Collected data:
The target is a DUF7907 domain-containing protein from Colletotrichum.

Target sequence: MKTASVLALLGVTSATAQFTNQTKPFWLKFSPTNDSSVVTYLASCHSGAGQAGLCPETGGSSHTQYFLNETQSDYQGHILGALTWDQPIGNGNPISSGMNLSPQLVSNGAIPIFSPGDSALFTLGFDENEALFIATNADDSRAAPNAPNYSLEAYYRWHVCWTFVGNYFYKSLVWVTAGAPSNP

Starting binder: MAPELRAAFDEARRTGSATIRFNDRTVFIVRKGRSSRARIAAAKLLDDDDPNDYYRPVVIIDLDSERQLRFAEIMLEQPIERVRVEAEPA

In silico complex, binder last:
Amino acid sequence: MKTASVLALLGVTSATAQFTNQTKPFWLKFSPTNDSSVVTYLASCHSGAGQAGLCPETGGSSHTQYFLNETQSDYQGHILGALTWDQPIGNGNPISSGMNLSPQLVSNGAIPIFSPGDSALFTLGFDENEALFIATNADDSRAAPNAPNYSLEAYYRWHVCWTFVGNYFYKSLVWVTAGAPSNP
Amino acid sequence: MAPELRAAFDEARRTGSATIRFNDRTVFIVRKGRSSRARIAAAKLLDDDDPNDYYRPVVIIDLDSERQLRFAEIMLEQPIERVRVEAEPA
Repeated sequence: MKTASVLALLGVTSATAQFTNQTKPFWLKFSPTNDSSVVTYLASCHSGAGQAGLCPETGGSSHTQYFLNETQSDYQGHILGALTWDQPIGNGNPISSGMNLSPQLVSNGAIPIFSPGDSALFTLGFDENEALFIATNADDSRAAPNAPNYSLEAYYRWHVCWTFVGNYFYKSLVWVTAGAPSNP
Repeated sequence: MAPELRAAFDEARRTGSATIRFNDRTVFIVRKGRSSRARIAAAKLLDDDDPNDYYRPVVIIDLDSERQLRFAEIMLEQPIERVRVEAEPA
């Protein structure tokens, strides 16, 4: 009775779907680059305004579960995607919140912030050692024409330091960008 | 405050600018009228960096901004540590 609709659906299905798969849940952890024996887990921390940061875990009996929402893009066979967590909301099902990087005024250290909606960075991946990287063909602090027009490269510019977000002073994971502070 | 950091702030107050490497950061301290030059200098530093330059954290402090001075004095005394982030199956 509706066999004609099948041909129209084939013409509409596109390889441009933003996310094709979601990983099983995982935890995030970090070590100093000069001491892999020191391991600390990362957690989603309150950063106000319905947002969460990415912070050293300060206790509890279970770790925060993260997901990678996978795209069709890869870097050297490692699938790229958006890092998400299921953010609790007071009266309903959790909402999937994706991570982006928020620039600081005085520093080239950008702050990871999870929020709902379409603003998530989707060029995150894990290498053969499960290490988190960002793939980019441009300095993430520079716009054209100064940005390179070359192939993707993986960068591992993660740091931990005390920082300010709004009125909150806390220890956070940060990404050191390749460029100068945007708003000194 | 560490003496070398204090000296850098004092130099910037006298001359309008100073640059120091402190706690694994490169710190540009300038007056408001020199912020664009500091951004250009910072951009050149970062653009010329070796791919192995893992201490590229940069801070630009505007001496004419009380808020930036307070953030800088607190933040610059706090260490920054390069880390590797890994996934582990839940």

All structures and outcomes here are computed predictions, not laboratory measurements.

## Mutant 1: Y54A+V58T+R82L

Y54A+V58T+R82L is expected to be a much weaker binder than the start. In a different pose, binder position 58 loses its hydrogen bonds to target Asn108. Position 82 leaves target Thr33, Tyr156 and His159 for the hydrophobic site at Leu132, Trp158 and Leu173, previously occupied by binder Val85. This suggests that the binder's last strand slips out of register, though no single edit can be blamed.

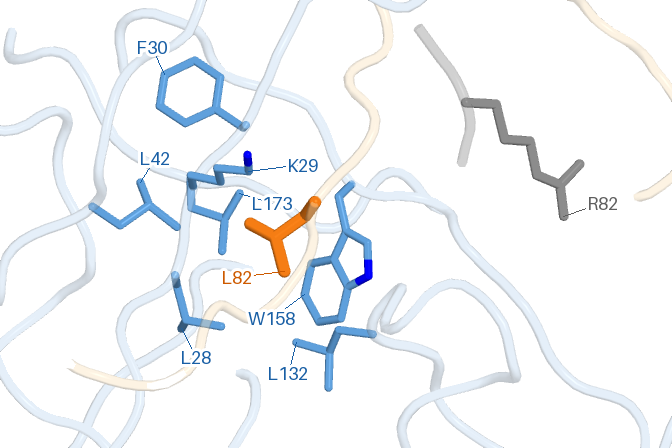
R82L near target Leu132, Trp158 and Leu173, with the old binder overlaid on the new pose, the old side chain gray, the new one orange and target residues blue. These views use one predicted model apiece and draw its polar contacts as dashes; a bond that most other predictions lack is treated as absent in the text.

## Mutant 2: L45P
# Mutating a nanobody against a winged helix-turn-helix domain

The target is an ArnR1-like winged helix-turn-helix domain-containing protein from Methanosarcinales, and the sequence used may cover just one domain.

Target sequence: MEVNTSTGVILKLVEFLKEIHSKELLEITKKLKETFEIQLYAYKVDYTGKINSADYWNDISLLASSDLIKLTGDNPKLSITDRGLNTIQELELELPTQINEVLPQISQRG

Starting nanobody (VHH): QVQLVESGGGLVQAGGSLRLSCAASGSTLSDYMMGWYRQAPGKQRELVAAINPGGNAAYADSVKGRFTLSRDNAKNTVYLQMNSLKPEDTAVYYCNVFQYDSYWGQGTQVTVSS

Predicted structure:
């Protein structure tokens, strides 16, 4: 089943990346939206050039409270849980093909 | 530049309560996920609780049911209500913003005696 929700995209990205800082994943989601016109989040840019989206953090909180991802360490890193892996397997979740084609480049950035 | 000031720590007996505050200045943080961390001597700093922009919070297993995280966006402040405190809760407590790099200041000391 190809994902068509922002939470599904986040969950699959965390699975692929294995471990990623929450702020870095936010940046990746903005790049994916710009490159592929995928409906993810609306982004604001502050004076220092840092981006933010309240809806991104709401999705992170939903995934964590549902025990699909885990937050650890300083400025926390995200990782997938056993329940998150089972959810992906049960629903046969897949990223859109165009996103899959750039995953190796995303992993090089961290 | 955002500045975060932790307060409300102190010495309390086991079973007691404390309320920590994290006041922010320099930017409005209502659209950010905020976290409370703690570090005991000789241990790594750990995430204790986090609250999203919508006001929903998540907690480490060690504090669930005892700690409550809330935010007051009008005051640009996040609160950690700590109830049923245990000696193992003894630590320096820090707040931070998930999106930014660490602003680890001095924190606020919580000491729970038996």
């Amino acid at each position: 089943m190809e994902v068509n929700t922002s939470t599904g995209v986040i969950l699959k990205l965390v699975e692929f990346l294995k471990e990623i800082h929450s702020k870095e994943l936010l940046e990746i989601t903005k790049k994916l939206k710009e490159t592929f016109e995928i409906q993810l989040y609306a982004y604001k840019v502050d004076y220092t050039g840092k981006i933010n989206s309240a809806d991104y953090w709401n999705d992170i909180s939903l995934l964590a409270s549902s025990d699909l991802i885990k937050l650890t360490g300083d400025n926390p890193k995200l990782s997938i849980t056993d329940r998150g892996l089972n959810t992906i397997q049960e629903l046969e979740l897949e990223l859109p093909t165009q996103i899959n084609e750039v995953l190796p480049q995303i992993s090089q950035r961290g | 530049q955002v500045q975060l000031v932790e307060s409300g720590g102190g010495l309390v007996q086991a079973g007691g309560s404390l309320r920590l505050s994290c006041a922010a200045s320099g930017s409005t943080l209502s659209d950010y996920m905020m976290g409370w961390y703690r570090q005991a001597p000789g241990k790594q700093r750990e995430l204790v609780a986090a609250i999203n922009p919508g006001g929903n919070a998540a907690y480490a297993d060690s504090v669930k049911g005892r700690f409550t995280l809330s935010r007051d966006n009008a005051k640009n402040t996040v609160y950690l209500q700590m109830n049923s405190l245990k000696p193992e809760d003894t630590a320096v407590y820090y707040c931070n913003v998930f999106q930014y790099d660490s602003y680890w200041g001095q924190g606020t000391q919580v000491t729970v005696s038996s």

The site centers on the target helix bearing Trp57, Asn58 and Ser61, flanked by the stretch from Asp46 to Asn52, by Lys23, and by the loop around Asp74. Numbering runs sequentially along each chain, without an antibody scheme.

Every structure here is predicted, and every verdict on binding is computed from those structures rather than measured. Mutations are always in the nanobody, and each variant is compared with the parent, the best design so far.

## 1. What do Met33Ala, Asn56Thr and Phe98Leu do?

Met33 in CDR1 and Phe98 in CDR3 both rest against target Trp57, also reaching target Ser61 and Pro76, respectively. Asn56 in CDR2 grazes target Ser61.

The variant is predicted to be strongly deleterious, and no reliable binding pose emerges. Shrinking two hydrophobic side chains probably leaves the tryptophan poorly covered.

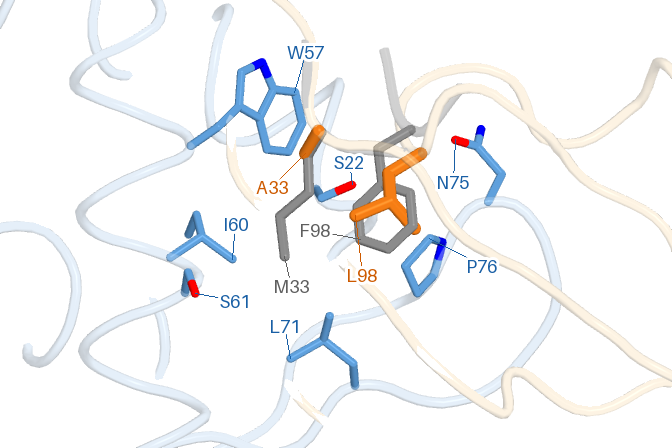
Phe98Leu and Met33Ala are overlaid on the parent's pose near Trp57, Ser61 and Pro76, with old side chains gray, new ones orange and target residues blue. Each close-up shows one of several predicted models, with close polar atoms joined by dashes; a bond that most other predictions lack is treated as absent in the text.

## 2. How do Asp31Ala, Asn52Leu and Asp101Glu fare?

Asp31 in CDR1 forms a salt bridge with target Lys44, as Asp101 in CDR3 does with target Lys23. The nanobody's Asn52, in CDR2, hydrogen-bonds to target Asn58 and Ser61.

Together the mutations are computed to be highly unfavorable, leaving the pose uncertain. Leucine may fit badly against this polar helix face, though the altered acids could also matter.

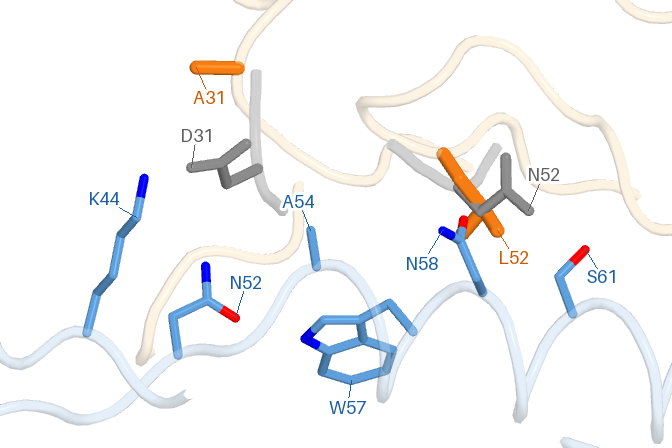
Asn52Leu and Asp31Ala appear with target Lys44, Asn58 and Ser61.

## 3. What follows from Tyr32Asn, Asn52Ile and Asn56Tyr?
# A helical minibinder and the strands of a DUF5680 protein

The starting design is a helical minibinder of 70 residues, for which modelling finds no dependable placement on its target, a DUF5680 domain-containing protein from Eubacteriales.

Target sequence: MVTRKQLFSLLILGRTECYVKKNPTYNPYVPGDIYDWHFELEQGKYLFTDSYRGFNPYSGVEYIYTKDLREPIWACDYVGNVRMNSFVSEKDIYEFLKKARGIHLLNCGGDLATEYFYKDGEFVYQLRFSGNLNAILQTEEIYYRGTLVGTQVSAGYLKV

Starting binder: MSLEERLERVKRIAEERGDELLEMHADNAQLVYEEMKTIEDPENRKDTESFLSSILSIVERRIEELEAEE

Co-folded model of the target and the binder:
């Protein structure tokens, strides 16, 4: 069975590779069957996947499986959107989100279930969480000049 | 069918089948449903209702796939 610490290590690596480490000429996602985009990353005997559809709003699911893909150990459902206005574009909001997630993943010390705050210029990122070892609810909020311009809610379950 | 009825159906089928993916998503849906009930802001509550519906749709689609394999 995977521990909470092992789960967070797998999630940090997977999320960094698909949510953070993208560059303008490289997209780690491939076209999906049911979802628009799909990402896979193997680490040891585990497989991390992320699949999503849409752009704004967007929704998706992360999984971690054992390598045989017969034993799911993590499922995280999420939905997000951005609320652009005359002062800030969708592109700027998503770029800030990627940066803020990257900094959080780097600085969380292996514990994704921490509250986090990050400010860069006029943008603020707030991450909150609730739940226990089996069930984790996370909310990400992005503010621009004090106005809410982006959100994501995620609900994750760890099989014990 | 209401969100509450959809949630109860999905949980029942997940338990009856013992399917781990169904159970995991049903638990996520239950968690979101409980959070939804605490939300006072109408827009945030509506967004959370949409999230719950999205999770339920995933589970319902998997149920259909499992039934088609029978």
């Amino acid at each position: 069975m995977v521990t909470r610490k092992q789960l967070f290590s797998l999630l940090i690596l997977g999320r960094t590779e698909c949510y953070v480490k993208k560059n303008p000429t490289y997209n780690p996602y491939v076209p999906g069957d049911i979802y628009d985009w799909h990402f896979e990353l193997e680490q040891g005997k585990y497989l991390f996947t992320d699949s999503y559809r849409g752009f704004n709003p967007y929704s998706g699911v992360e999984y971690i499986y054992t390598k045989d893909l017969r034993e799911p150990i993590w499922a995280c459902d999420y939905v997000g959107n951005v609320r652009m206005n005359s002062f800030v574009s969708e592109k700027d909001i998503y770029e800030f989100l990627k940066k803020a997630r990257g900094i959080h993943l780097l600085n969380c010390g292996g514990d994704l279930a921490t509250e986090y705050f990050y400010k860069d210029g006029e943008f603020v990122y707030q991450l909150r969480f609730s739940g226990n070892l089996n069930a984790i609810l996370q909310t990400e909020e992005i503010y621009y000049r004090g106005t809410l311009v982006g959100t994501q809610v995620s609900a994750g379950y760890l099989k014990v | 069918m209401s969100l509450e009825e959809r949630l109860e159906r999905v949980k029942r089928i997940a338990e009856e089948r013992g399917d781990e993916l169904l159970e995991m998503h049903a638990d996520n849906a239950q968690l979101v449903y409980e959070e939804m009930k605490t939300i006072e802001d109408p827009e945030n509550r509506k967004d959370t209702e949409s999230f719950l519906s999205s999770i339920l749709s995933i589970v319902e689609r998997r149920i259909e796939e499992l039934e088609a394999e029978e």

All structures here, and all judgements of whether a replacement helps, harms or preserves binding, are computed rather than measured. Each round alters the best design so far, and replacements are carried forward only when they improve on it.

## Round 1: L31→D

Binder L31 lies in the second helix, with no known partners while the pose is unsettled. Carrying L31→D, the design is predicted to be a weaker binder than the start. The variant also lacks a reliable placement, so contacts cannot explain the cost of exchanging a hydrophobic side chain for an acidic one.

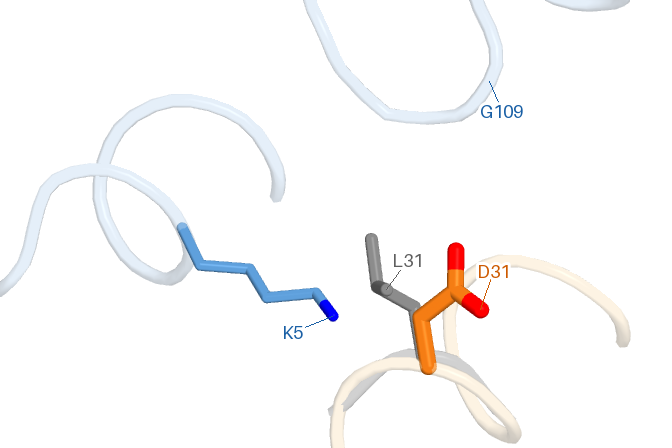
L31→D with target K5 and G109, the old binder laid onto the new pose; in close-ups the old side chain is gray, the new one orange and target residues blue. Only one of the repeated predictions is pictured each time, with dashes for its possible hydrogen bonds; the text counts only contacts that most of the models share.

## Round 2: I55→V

- [EXERCISE GOAL] I would like the exact lines from the data above, starting with the one that holds "## 1. What do" and going on through the one that holds "## 2. How do", without the pictures.

- [EXERCISE ANSWER]
## 1. What do Met33Ala, Asn56Thr and Phe98Leu do?

Met33 in CDR1 and Phe98 in CDR3 both rest against target Trp57, also reaching target Ser61 and Pro76, respectively. Asn56 in CDR2 grazes target Ser61.

The variant is predicted to be strongly deleterious, and no reliable binding pose emerges. Shrinking two hydrophobic side chains probably leaves the tryptophan poorly covered.

Phe98Leu and Met33Ala are overlaid on the parent's pose near Trp57, Ser61 and Pro76, with old side chains gray, new ones orange and target residues blue. Each close-up shows one of several predicted models, with close polar atoms joined by dashes; a bond that most other predictions lack is treated as absent in the text.

## 2. How do Asp31Ala, Asn52Leu and Asp101Glu fare?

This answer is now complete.